宋西緊張地朝四處看了看,下定決心,拿出七張紙,朝劉龍觀晃了晃:“劉兄,還好我們隻丟了一張……”
話音未落,忽然感覺眼前一晃,一隻大手,好像是從地下伸出,以迅雷不及掩耳盜鈴鈴兒響叮當之勢,把手裏的紙一把搶走了。
“嗬嗬,果然不出所料,你們講的不完全是真話。”
一個聲音,從前方傳來,那是一個玉樹臨風的瞎子,站在土坎上,正衝他們微笑。
二人大駭,這廝眼皮都睜不開,搶東西居然那麽準。
“鄧少鈞,你欺人太甚,快還給我!”宋西快要哭了。
劉龍觀駭然之極,被人家跟了一路,竟然毫無覺察,這個修為的差距有那麽大嗎?
鄧少鈞已經把無字天書收好了。
正臉對著他們。
明明雙目緊閉,但他們二人卻覺得,有一種被人死死盯著的壓迫感。
“李菲說得對,不義之財不可取。所以,我替你們保管了。”
“無恥之徒,太過分了!”宋西捶胸頓足,搖搖晃晃站起來。
“我跟你拚了。”劉龍觀也是怒從心底起,強行站起,挺直了胸膛。
哼哼!
鄧少鈞給了他們一個清晰而輕蔑的冷哼,身子一抖,一股狂風席卷而來,飛沙走石,他們在狂風中站立不住,紛紛後退。
木係高階法術,就是風係法術。
風咒不過是風係的低級法術。
純粹就是風大而已,隻吹得他們兩個重傷之體搖搖欲墜。
如果鄧少鈞修為超過金丹境,能把他們吹得真氣渙散。
站都站不穩,還談什麽搶回無字天書殘頁!
風定,鄧少鈞冷冷地“看著”他們,看他們還有什麽話說。
兩人被風吹得衣服散亂,發髻都掉了,披頭散發,要多狼狽有多狼狽。
宋西雙手趴地,痛哭起來。
“罷了罷了,這次栽得徹底,我們修為不夠,打不過你,隻能任你揉捏。”
這哪是修為不夠,根本就是碾壓。
劉龍觀雙手捂臉,徹底喪了氣,再也不敢對鄧少鈞說一句狠話。
冒天下之大不韙,辛苦做了那麽多錯事,到頭來,輸了個精光。
“別覺得好委屈,這無字天書,定然不是合法所得。我都不想追問你從何而來,怕是又要牽扯出什麽大案。”
宋西渾身一顫。
這是從青瓊派順來的,哪敢問!
問就是死給你看。
他死心了,悲戚地對劉龍觀說:“劉兄,咱們遇到狠人了。”
劉龍觀無力地坐在地上,失魂落魄,已不知該說什麽。
是啊,被人家吃光抹盡,還無話可說。
鄧少鈞知道他們已毫無反抗之力,心中生起勝利的微笑。
說實話,他原本並沒有想做得那麽絕。
但是,他們對李菲說的那幾句話,著實惡心到了。
因此,必須狠狠地揍。
至於奪走他們的寶貝,那是意外之喜。
就憑他倆這道貌岸然的樣子,就不配擁有寶貝。
“二位,不走正道,老是想走捷徑,豈不知這是動搖道心之舉。就算你們破解了無字天書,學得了其中的高級法術,能保證不受天譴?”

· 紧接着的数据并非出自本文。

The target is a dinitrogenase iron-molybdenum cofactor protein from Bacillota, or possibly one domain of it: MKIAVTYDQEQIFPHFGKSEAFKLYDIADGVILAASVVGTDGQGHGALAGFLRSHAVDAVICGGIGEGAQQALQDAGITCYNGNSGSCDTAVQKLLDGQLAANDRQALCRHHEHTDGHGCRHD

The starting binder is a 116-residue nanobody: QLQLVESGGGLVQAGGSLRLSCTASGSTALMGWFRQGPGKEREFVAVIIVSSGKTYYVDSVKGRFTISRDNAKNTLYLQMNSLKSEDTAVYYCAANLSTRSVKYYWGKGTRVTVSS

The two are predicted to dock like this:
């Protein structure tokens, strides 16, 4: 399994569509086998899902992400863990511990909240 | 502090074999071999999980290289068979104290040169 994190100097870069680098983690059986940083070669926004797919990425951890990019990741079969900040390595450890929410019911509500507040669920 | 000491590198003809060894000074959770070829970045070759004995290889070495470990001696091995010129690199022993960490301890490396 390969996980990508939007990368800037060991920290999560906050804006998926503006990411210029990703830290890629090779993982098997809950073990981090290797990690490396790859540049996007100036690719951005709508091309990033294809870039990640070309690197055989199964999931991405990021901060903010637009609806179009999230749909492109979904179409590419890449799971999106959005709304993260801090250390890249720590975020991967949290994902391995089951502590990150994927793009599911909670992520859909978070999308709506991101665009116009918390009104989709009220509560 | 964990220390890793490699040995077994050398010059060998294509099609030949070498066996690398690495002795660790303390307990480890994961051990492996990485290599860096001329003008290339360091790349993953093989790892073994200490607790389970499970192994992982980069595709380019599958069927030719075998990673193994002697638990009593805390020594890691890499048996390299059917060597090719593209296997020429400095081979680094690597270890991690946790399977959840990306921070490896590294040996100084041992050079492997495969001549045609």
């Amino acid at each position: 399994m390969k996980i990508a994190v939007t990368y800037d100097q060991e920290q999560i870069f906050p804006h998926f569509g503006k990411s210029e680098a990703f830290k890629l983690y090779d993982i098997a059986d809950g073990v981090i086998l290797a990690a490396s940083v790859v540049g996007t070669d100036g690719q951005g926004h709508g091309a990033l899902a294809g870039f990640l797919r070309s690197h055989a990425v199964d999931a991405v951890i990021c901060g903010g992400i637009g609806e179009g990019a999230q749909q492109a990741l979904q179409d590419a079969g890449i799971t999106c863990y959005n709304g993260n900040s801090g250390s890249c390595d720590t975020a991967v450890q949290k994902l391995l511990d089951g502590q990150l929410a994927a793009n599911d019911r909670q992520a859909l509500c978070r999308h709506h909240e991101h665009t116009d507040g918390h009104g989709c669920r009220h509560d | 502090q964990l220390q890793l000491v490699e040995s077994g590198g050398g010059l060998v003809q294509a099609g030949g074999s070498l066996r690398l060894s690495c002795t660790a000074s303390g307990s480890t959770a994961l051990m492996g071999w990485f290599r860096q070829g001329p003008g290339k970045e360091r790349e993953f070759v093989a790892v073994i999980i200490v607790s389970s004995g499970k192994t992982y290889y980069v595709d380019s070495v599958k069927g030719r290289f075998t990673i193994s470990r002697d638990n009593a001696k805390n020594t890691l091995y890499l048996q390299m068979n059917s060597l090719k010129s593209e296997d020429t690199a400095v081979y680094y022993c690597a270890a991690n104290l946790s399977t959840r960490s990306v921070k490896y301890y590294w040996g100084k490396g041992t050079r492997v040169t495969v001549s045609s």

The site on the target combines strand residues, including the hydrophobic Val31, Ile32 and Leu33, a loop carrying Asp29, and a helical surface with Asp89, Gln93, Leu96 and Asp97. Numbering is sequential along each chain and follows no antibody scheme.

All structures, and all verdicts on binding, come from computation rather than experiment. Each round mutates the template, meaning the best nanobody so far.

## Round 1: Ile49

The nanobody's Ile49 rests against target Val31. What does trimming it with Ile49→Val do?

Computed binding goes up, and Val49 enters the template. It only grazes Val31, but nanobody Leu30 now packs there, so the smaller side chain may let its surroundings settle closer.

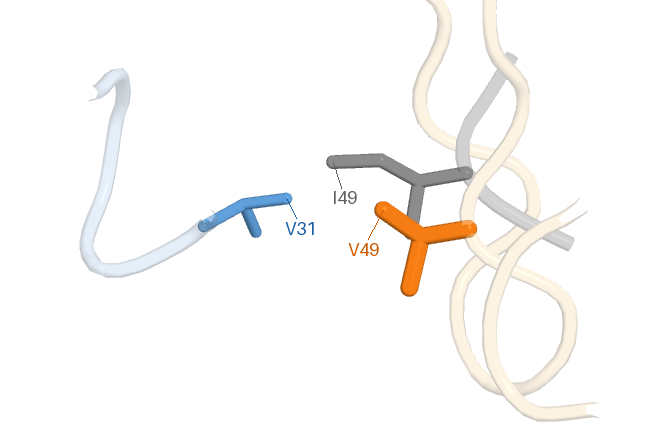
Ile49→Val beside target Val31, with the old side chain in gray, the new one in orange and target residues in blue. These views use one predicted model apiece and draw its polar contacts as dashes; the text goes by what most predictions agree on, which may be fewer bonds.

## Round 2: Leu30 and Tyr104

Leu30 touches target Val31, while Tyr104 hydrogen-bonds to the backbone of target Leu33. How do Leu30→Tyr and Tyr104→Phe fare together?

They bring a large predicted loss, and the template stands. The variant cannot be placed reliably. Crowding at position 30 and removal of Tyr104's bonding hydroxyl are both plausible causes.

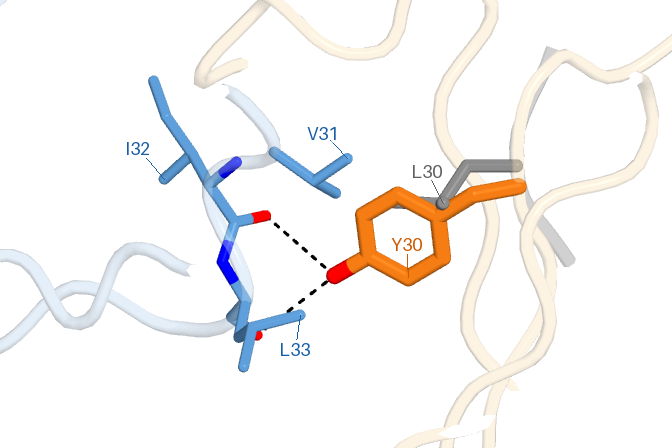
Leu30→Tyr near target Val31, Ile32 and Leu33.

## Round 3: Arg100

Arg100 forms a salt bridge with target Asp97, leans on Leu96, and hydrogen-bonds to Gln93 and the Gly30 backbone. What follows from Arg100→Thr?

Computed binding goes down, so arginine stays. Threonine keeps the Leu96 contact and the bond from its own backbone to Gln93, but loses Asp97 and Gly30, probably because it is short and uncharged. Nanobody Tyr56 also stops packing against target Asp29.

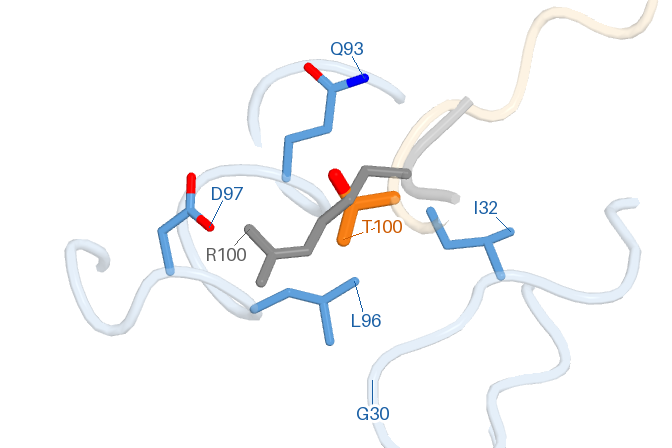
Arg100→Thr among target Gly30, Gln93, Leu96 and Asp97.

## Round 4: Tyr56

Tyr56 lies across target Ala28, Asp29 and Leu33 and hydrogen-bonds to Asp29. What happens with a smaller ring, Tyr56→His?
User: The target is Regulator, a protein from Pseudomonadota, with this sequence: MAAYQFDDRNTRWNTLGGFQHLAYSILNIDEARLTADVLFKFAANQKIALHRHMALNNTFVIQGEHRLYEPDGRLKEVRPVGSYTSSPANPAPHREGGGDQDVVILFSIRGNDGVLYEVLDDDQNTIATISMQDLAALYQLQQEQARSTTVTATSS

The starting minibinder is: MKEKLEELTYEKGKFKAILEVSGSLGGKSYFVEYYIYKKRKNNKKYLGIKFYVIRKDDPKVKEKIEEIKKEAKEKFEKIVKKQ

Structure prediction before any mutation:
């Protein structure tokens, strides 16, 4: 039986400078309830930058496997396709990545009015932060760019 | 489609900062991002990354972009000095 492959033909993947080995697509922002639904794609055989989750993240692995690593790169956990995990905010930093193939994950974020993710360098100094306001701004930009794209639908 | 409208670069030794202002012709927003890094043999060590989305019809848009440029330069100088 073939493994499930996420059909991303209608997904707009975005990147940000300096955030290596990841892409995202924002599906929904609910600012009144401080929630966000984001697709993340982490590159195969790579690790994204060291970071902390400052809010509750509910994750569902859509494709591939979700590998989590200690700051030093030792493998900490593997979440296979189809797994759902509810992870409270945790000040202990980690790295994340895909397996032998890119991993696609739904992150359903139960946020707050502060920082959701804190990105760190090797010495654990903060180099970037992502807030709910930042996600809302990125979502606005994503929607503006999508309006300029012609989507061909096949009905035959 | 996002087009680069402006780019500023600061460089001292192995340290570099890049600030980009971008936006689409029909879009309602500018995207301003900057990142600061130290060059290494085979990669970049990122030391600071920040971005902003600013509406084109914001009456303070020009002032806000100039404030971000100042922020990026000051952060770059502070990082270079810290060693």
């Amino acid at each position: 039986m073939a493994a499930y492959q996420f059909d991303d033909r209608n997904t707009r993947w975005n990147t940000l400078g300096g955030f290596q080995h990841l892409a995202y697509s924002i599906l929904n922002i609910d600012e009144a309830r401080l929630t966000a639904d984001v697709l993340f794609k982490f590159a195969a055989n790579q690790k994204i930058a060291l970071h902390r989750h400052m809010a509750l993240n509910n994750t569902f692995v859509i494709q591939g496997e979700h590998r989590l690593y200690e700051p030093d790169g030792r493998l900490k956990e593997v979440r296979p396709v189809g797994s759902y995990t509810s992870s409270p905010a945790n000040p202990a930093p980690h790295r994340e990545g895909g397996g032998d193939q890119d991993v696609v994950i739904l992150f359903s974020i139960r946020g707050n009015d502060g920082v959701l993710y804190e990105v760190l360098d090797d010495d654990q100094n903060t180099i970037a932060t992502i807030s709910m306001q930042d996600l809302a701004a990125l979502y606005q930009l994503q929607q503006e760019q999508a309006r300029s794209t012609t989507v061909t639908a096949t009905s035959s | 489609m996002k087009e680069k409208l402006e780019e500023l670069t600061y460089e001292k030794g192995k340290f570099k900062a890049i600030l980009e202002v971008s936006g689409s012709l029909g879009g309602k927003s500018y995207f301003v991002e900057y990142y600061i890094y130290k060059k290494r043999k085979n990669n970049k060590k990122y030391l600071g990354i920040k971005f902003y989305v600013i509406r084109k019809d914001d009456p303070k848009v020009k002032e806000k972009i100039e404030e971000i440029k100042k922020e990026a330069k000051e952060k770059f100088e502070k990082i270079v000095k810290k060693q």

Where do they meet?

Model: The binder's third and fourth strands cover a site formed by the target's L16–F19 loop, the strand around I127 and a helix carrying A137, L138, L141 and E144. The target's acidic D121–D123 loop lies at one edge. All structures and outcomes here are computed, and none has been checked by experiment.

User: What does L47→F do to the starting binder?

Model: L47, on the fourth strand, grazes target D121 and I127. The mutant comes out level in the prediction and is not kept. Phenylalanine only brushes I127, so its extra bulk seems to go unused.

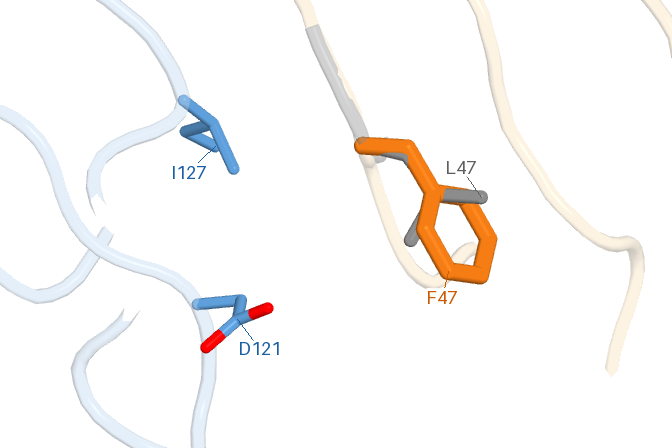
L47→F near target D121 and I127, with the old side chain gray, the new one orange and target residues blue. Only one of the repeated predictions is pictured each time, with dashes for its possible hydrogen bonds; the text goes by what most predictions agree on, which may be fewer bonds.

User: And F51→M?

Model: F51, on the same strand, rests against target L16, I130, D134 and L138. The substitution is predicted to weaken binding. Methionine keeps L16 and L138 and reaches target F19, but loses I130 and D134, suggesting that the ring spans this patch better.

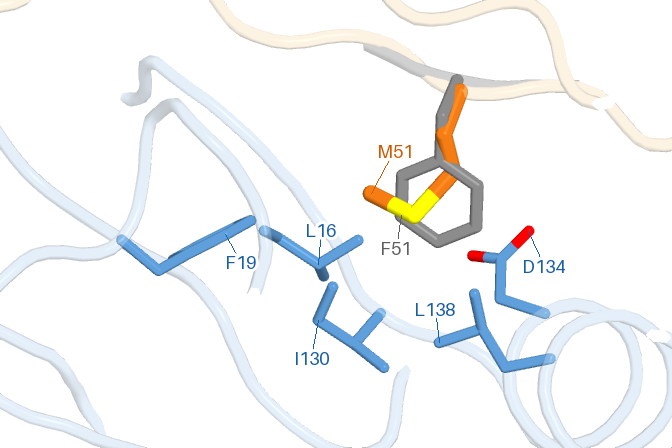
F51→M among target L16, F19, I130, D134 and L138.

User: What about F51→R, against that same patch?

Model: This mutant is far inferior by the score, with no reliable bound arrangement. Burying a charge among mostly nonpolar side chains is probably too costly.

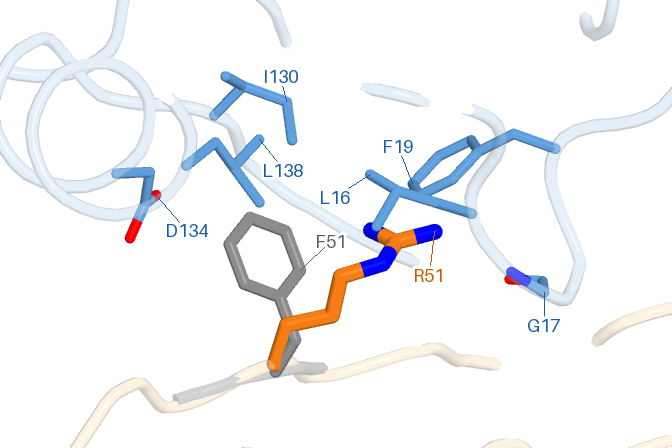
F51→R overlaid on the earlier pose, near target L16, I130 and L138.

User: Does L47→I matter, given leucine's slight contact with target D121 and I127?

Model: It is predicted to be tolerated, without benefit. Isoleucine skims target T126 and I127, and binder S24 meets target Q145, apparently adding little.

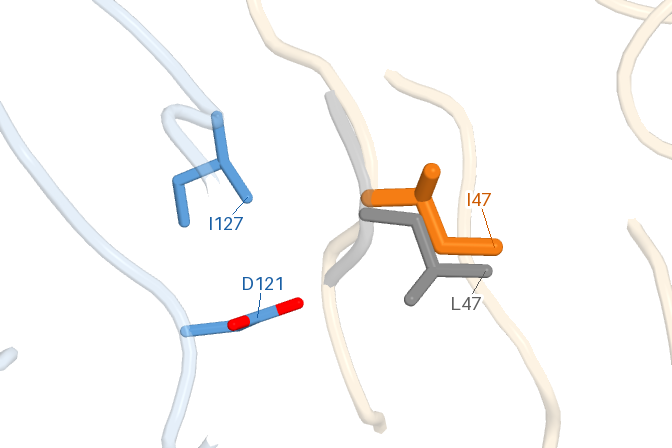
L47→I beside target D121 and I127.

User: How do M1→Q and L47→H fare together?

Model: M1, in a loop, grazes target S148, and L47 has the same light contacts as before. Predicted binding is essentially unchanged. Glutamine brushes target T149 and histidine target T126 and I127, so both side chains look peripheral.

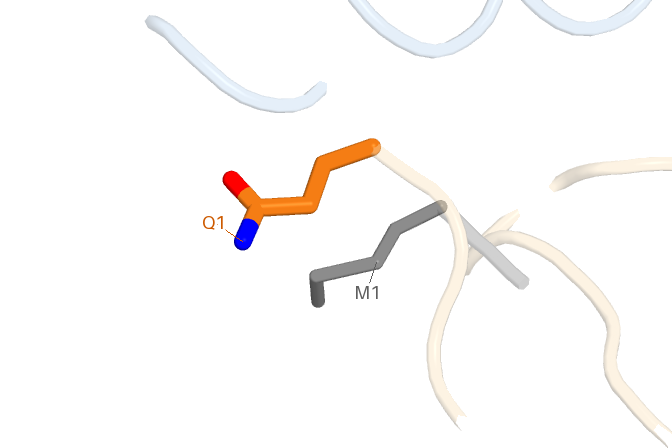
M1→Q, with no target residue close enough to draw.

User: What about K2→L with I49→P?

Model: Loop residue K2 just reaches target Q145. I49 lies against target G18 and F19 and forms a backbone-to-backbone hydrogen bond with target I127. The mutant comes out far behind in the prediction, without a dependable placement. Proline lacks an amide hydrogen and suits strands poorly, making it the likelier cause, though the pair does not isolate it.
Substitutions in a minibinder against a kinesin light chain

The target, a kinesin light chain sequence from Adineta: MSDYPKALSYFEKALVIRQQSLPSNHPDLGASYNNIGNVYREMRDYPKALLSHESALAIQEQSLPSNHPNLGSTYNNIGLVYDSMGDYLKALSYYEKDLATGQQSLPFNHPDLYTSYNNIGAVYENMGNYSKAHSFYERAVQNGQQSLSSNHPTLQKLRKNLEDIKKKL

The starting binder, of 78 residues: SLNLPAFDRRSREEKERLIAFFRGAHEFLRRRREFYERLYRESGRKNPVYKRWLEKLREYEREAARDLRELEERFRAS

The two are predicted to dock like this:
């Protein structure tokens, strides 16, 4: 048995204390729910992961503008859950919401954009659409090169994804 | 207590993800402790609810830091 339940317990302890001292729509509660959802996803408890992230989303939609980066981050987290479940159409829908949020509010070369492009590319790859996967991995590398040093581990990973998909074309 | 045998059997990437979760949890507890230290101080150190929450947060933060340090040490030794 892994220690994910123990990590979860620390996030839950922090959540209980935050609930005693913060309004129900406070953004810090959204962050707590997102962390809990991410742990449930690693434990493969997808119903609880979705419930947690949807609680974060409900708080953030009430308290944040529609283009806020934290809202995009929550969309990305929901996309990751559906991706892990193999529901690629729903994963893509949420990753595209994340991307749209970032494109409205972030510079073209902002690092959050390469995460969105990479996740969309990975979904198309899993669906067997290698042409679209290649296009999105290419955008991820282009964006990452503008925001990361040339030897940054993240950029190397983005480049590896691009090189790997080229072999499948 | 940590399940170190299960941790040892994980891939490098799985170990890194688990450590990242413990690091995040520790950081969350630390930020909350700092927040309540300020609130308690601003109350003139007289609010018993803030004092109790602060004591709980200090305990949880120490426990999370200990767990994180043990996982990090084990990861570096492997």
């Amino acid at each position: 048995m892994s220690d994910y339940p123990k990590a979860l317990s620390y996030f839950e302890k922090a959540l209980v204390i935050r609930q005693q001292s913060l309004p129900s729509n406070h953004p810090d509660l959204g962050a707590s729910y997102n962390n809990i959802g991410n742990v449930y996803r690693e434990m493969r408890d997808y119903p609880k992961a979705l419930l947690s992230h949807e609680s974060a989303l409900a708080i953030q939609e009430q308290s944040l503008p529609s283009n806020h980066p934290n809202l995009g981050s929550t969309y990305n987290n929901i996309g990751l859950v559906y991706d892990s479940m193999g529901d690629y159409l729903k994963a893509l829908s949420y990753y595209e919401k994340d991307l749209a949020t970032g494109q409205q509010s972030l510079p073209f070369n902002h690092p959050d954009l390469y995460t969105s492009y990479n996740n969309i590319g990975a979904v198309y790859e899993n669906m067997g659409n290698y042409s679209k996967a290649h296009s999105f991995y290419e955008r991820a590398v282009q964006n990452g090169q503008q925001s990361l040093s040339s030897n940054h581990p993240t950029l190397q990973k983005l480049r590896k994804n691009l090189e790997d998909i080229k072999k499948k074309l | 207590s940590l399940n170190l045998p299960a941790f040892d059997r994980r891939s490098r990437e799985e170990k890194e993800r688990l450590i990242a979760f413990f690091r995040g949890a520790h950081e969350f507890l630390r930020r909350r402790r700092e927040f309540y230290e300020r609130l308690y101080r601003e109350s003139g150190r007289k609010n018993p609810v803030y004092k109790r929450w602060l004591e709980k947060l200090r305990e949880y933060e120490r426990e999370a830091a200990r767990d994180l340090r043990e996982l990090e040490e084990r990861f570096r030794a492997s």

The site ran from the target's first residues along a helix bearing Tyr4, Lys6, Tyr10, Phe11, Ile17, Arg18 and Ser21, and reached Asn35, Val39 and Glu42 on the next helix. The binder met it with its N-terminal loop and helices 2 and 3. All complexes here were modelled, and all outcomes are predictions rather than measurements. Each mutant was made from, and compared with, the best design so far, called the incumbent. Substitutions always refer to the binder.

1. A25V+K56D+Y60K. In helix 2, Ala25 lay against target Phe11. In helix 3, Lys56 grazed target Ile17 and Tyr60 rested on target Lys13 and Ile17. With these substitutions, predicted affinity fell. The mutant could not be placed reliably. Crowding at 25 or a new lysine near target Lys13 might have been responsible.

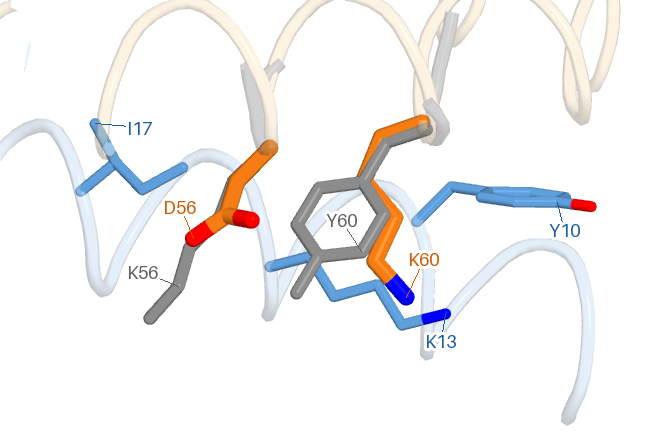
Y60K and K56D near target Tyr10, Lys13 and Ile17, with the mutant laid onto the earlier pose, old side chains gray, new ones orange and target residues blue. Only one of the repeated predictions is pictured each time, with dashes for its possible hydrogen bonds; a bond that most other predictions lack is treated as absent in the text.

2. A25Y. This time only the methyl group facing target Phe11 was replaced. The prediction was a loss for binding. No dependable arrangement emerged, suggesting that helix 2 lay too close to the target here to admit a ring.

“天道昭彰,不可欺騙。你們今日遇到我,算是給了你們一個迷途知返的機會。如果還執著於這些不該屬於你的東西,定會走火入魔,萬劫不複!”
劉、宋二人沉默不語。
鄧少鈞這番話,他們不是沒想過。
隻不過,無字天書的誘惑太大了,不願意遵從道心所示。
如今被直白地點出來,兩人內心無不翻起巨浪,後背突然冒出冷汗。
鄧少鈞問:“這幾張無字天書,歸我了,你們可有意見?”
宋西囁嚅道:“鄧少鈞,我們可能不配獲得無字天書,但你就有資格麽?你也不過是築基境,今日奪得至寶,不過是因為此地沒有高手,山中無老虎,猴子稱大王。”
嗬嗬,鄧少鈞微微一笑,既是如此,豈非命也夫?
他拽起了文。
“如果我無此福緣,得之亦不祥,二位就別替我操心了。”
話都說到這個份上,也無言以對了。
打不過,搶不回來,說那麽多有什麽用呢?
萬幸,鄧少鈞沒有要他們的命,雖然一敗塗地,終歸還沒輸光。
他們隻能強打起精神,步履蹣跚,默默離開。
鄧少鈞嘴角一歪,就快憋不住狂笑了。
“小子,你很聰明。”
姚意的聲音突然在識海響起。
“啊……多謝誇獎。”
此時無人,他終於可以低聲與姚意交談了。
“我從來沒見過有人能奸詐到如此程度。”
呃……姚意這話十有八九應該肯定確實不是說的劉、宋二人……
“好吧,再次謝謝誇獎。”
“老夫也是大開眼界,你是如何抽絲剝繭,把他們的秘密給挖出來的?真是讓人困惑。”
“嘻嘻,其實也沒什麽啦。我就明白一點,人若無利,誰肯早起?兩人雖然是朋友,但畢竟不是同一個門派,宋西越是想撇清與劉龍觀的關係,就越是可疑。”鄧少鈞得意地說。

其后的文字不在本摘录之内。